So here I am asking for some more advice.
I love music, but I have my own niche. That niche, surprisingly enough, is showtunes. I can’t get enough of them. (No, I have NOT listened to Hamilton yet. I WANT to, so bad, but I want to wait until I actually get to see it. If I ever actually get to see it.) They’re fantastic because they tell a story. And they have some great voices and melodies that go along with them.
The problem is that I don’t venture too far away from my niche. I listen to some indie, some classic rock, some instrumental movie soundtracks. But I have a problem finding new music. Especially finding new writing music.
I don’t like my writing songs to have too many words in them. It can get distracting. Yes, I have writing music that DOES have words, but I’d prefer the instrumental stuff. A lot of movie soundtracks. (The Theory of Everything was the soundtrack of my last novel.)
So how do you find new music that fits the genre that you want to get into the headspace of? So far, I’ve been having a little bit of luck with Youtube. Should I look more into Pandora? Spotify? Something else?
Do you ever get a great idea for what you’re going to write (yes, I know that I just updated about writer’s block, but something came to me in a dream! No, really.), and you get so excited, and then you sit down to write it.. and there are all sorts of problems?

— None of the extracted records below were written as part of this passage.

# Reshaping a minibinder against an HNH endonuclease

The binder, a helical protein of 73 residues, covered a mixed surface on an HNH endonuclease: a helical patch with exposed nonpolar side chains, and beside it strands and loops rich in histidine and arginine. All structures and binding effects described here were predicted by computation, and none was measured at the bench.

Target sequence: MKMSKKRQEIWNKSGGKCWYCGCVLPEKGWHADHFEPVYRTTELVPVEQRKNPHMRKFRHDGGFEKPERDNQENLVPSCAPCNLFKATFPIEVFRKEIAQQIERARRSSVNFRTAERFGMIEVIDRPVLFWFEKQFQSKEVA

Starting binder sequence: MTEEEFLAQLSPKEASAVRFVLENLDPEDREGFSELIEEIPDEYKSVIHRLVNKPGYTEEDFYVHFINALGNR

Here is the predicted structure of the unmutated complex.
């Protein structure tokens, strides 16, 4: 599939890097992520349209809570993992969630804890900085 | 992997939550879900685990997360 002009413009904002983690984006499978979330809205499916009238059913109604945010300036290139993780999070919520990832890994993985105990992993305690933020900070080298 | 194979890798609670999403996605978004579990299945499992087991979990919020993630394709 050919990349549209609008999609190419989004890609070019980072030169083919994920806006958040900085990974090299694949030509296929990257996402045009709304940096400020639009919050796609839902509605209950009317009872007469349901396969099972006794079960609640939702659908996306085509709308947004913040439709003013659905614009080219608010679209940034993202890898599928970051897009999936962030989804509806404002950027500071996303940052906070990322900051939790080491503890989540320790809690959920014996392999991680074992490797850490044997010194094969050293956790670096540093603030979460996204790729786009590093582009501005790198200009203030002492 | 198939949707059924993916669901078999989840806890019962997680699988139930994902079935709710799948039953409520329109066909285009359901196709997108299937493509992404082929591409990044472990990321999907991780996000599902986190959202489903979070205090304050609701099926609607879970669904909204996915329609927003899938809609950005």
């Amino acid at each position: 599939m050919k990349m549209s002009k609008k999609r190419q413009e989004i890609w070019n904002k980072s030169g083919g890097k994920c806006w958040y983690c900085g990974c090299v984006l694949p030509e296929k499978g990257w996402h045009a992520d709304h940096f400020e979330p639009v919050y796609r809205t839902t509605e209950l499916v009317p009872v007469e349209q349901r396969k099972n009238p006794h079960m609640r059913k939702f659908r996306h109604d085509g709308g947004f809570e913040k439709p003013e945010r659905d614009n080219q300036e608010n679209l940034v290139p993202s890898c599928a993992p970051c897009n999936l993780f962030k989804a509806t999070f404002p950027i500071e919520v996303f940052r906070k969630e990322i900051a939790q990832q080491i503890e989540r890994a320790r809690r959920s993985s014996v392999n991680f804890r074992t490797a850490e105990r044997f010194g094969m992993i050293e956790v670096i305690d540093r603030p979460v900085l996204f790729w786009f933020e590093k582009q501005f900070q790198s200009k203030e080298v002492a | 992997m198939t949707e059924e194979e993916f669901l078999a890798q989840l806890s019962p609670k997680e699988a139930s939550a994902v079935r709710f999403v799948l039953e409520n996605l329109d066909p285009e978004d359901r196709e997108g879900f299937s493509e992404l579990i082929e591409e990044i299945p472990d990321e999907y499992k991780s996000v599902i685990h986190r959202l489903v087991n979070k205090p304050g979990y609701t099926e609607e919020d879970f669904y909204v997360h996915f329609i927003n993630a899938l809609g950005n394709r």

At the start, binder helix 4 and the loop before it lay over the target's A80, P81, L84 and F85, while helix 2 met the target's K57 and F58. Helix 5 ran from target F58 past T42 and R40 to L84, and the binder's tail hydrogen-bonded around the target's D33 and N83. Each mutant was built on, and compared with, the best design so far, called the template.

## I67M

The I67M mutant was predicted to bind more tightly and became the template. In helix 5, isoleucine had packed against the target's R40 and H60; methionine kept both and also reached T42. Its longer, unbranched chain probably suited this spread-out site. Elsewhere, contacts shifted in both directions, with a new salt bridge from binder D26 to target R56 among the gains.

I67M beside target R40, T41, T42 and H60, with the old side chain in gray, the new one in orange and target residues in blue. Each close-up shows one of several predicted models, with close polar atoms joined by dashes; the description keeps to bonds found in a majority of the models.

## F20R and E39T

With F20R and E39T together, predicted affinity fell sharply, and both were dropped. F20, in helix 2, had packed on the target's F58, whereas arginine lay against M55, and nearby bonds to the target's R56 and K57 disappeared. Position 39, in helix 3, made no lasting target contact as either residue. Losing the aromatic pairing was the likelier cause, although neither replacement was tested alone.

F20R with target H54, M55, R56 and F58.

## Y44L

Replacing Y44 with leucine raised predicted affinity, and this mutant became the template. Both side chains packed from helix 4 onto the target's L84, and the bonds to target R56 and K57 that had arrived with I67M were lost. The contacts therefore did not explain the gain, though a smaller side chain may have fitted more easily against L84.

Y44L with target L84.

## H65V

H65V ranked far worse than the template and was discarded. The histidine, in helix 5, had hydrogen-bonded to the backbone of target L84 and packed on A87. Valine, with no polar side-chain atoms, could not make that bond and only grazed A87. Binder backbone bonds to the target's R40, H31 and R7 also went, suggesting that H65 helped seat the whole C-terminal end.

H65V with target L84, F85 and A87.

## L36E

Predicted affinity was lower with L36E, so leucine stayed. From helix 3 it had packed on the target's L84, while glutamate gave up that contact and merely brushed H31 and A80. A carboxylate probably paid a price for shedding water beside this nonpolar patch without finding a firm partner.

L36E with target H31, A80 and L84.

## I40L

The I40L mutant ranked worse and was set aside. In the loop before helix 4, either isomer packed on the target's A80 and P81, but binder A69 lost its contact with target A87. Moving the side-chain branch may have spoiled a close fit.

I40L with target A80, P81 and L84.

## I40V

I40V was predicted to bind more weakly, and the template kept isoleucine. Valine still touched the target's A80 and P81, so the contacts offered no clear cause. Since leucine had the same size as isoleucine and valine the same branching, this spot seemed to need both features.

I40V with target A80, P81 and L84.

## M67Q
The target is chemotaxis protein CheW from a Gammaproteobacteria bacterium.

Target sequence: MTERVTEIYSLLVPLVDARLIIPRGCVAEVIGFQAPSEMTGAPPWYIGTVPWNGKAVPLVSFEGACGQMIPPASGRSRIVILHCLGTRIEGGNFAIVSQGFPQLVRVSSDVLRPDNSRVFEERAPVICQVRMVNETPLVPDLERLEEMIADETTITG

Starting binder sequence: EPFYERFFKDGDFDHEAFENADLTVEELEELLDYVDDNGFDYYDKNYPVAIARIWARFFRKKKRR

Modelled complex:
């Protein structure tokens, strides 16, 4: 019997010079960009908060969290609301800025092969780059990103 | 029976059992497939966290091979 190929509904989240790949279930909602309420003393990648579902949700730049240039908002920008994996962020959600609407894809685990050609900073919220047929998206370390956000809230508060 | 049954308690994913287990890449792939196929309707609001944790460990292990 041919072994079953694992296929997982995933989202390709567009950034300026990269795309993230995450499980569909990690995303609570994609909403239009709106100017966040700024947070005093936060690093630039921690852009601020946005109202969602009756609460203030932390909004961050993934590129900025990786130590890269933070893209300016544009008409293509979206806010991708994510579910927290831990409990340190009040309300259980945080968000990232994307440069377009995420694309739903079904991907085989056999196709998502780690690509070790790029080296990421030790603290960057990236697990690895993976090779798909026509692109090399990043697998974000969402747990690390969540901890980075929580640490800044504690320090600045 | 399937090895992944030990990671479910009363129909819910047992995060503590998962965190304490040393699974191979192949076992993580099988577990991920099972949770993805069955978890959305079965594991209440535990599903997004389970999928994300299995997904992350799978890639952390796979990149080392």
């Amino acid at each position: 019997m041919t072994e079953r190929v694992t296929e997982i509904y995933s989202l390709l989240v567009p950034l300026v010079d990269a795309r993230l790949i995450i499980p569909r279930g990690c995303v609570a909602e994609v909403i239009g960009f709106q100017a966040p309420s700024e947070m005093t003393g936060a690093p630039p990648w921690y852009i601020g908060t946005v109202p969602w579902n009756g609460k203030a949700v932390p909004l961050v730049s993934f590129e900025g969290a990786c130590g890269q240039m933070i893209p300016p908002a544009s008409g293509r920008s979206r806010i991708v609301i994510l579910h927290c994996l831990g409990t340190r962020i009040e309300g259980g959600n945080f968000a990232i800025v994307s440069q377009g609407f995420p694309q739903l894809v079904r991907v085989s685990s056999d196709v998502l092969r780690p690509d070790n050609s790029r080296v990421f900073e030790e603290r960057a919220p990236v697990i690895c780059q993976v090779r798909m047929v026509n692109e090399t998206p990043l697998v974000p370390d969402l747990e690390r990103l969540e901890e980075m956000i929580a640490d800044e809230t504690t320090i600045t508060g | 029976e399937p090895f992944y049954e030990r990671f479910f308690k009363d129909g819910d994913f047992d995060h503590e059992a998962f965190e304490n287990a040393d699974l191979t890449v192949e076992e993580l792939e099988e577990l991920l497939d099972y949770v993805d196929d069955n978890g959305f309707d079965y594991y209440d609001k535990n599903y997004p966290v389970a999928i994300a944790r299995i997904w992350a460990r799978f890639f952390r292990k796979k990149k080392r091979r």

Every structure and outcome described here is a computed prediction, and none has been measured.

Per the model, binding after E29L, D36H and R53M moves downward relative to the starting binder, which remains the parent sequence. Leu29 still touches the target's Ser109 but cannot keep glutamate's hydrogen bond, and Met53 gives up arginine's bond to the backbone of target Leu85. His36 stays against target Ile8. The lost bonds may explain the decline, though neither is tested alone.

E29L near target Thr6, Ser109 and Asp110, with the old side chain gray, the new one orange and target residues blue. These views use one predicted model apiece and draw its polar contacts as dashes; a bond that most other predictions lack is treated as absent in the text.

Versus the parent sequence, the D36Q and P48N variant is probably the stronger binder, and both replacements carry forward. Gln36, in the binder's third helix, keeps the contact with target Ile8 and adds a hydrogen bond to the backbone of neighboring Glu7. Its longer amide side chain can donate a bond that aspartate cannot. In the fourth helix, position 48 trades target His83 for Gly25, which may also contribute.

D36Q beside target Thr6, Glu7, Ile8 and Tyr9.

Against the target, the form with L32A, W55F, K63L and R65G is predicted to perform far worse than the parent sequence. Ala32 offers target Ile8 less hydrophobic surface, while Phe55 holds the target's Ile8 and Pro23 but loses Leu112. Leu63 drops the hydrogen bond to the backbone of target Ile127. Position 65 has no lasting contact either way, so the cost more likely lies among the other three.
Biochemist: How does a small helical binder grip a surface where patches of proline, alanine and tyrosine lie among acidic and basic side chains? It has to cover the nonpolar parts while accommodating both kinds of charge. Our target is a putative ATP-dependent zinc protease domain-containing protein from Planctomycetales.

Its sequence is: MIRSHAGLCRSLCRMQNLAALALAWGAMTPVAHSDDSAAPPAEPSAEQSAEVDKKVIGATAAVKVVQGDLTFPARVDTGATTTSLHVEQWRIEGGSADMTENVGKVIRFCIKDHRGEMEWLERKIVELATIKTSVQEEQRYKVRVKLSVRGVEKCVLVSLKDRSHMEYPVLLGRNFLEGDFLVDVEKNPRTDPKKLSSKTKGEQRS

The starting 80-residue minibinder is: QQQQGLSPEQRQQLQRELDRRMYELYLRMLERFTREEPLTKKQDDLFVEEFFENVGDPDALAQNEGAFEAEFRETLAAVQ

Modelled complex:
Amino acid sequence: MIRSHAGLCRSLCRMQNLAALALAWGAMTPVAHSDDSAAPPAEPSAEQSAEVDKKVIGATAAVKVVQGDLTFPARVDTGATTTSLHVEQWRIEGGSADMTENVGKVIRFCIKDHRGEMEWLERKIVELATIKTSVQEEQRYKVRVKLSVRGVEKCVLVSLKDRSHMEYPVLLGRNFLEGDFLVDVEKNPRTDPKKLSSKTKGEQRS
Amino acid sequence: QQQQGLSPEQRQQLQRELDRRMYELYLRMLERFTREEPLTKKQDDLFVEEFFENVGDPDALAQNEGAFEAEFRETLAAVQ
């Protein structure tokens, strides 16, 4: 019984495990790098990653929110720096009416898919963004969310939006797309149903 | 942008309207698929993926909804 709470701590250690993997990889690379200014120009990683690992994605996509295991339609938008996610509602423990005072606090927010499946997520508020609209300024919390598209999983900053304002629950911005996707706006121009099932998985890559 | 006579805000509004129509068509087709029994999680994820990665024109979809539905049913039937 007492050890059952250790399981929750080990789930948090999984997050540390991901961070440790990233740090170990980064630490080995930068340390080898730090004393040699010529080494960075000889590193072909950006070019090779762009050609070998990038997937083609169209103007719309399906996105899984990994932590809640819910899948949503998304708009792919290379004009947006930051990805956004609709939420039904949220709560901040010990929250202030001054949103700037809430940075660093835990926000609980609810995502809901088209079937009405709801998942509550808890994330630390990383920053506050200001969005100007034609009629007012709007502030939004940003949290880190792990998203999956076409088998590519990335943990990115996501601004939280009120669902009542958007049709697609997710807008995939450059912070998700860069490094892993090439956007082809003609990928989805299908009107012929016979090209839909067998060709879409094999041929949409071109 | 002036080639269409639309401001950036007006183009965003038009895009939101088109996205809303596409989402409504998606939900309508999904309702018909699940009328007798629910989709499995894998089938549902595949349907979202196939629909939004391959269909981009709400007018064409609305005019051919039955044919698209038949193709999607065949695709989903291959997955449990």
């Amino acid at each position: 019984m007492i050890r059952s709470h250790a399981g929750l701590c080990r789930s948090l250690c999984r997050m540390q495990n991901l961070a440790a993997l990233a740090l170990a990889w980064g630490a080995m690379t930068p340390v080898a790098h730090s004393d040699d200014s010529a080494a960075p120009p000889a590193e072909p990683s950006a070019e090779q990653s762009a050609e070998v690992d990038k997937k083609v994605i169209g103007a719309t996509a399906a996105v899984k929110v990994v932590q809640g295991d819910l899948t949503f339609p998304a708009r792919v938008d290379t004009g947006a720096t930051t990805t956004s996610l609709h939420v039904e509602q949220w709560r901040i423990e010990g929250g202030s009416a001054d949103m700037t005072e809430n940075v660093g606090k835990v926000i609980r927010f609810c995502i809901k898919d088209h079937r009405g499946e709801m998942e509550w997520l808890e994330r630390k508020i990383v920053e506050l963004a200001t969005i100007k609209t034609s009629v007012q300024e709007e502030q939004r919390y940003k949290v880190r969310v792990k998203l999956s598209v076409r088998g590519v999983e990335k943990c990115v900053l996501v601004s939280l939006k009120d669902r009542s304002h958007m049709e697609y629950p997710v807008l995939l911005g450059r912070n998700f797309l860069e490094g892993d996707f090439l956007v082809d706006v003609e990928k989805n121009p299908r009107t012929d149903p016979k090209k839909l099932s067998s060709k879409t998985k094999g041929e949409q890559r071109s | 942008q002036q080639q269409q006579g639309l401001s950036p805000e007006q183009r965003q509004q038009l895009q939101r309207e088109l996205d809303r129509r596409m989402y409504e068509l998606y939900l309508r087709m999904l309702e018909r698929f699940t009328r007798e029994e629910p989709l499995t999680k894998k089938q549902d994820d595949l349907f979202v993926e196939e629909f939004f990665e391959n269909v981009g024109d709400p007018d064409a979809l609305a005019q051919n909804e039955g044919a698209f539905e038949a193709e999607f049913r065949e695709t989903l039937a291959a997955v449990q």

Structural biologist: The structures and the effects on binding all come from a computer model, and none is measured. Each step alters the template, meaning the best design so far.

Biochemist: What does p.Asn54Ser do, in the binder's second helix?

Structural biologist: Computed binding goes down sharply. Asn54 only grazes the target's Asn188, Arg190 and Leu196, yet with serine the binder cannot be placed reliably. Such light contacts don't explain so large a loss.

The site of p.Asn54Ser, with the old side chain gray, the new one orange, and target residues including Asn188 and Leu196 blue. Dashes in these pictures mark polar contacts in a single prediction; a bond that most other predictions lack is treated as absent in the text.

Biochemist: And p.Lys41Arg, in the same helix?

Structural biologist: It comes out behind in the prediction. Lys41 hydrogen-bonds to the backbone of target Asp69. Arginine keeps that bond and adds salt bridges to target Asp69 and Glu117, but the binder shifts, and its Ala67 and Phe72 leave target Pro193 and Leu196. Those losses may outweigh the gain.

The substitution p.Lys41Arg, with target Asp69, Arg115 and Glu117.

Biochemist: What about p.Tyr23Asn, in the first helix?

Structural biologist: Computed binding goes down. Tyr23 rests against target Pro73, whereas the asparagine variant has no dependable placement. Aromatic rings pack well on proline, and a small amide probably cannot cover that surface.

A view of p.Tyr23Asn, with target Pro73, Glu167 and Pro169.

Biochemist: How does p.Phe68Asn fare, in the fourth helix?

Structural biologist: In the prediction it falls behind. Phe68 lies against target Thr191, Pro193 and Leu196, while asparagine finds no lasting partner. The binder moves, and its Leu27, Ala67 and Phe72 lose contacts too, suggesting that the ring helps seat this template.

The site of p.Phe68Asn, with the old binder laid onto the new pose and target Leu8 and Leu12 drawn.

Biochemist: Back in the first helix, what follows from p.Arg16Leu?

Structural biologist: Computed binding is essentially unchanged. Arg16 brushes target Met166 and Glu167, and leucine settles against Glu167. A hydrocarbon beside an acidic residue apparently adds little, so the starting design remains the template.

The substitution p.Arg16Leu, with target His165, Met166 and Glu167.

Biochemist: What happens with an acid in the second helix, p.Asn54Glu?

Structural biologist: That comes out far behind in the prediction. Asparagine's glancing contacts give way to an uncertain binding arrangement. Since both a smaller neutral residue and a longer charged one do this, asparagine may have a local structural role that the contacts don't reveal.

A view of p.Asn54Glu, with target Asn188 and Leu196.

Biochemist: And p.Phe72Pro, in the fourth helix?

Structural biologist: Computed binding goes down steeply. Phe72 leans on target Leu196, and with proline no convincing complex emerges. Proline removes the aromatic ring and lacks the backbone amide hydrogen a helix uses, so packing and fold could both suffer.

A part of me hates the beginning of the writing process, all of that planning. Because it can be so hard, a complete obstacle to getting to the fun part. You have all of these ideas, but you need to make them make sense, right? And sometimes that is just not fun.
Do I keep going? Do I keep planning this wild story in my head? Even with this giant obstacle in my way? Or do I stop? Search my brain for something easier to write? Less difficult.
I don’t want to say that I am running away from a challenge. But with a new job and a new apartment, should I write something that comes to me easily? Save the difficult stuff for when life settles down a bit?
Will life settle down a bit?
And more importantly, will I ever stop asking questions on this blog?
Stuck sick in bed the weekend before school starts is NOT where I want to be.
I’m feeling lethargic (and not just because of this nasty cold). I have some intense writer’s block right now. I’m chipping away edits on my first novel (editing is such an arduous process, and I really hate it), but nothing new is happening. I have seedlings of ideas, but none that make me sit at the computer and WANT to write. I’ve tried, but I don’t like what comes out.
So I guess this isn’t a blog so much as a request for advice. What do you do when you have writer’s block? How do you get your inspiration?
The school year is about to start here, and because of that, I have been attending a lot (and I mean a LOT) of meetings for teachers. These meetings help us make sure that we are prepared for the year, that we have plenty of icebreakers that we can use for our students, and that we know how to welcome the year and the students with open arms.
For me, the welcomes are the scariest part of the year. I suffer from a little bit of social anxiety, and it’s hard for me to make connections with other people. (No, I’m not sure why I became a teacher either.) So I just keep thinking about how terrible it would be if I am unable to make connections with my students.
What if I don’t understand them? What if they don’t like me? What if I don’t like them? What if I’m a miserable failure?
I had these same thoughts last year. They turned out to be unfounded. I didn’t connect with every student, but I loved them all. I made connections. I worked hard for all of them, and I think they liked me all right.
But it’s a new year. New school. New students. I know that I won’t work any less, but those worries nag at the back of my mind. Will it be enough?